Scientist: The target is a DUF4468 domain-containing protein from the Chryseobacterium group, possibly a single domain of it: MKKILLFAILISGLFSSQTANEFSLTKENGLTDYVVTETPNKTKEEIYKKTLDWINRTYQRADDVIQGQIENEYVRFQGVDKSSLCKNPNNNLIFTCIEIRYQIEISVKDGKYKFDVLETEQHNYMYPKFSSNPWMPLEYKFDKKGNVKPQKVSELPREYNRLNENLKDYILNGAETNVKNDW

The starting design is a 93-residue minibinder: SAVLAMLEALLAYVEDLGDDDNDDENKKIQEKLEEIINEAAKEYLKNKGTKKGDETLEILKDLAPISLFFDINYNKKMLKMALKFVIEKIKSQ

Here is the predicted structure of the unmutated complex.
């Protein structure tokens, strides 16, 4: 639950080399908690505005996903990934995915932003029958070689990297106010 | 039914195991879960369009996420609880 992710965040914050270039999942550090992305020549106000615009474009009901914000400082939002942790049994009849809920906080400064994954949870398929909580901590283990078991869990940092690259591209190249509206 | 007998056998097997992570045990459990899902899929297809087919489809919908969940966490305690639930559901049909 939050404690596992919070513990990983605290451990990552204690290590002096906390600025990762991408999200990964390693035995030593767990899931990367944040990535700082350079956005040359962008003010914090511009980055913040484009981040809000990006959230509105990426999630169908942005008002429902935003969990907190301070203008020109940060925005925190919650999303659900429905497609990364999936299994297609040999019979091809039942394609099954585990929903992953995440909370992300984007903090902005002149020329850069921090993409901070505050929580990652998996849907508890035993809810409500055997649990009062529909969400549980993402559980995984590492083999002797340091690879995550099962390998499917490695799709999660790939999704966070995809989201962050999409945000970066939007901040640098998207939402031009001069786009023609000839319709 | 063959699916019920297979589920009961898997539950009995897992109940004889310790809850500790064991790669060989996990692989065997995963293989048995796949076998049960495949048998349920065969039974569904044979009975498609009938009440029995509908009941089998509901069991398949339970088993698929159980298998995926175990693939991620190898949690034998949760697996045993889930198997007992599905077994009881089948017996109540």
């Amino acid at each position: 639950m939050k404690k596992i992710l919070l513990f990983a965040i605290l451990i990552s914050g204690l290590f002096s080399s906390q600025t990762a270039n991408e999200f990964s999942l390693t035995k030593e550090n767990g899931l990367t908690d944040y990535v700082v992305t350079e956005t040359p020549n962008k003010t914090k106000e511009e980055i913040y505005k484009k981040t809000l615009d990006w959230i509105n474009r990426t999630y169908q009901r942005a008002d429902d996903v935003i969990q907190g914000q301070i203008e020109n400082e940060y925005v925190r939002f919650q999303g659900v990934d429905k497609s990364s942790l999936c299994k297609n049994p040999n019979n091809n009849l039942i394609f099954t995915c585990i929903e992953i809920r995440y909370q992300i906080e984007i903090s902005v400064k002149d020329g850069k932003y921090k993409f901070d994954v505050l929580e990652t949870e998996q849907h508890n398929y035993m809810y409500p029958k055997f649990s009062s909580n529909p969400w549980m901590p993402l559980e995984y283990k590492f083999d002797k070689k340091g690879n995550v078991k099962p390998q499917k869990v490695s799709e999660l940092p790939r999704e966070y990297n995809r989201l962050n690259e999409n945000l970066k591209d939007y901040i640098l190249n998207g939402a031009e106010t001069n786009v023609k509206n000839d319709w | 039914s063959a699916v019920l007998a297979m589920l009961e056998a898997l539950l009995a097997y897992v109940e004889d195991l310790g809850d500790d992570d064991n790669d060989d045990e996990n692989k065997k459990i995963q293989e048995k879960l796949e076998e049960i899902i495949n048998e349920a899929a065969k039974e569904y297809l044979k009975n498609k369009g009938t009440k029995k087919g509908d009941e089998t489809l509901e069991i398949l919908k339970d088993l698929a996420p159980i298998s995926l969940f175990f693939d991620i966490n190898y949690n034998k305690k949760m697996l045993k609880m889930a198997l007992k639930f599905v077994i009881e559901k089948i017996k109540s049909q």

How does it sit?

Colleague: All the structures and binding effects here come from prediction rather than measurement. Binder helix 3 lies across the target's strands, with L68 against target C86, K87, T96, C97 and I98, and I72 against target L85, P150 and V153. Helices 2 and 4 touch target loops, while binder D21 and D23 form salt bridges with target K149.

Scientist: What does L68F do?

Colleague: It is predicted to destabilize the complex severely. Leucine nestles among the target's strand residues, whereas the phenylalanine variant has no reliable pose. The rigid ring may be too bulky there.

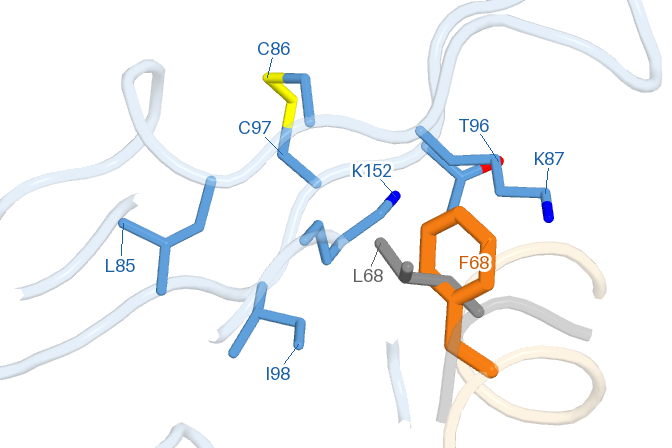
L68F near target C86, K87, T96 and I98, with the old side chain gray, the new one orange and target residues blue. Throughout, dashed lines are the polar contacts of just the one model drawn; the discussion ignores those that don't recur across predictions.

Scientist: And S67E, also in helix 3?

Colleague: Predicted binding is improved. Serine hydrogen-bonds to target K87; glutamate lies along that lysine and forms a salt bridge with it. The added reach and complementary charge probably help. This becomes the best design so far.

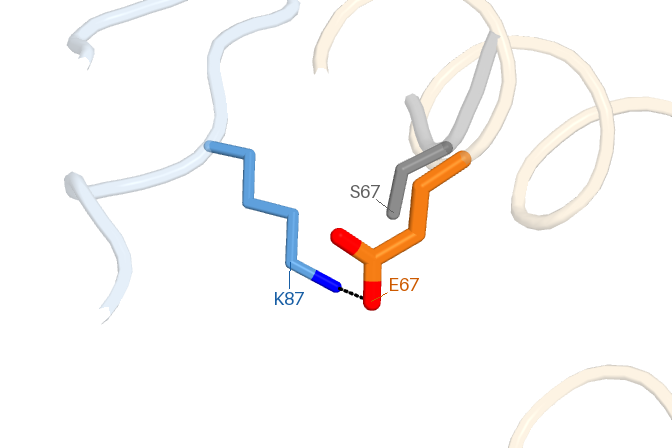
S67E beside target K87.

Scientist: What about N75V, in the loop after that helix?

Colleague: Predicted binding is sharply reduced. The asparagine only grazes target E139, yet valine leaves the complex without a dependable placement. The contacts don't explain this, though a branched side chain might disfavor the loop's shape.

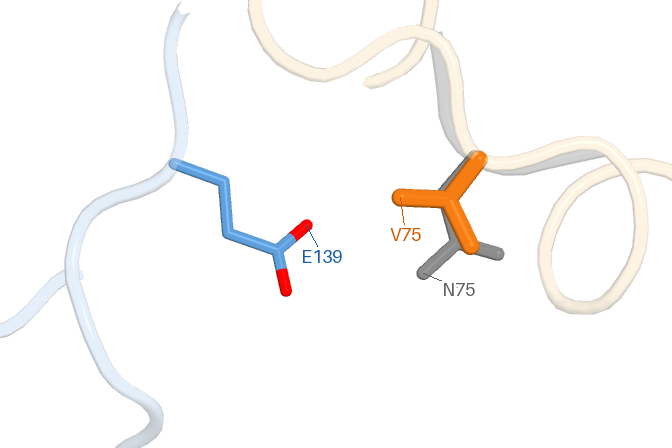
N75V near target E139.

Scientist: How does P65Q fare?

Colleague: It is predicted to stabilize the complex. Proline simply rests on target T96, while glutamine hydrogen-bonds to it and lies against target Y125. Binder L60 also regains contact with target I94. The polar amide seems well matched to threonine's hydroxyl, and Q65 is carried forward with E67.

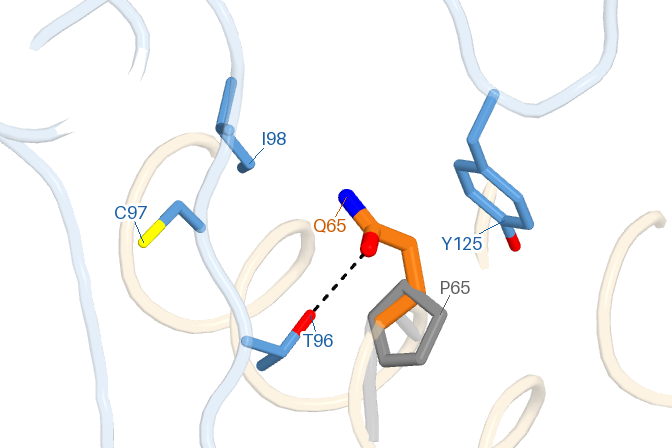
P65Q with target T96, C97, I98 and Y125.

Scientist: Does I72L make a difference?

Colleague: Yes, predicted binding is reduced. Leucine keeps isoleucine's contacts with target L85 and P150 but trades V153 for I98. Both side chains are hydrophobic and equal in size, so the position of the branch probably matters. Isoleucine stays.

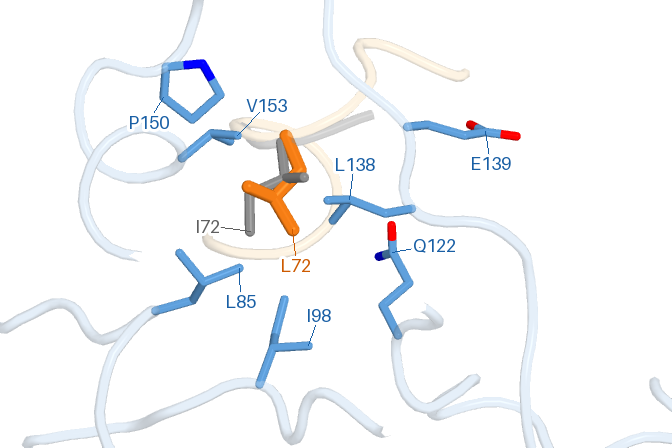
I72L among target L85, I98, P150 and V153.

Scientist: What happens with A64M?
——
Instructions for the task: For every line in the entries above that contains "hydrogen", add one to a count, and give that number by itself.

Result for this exercise: 2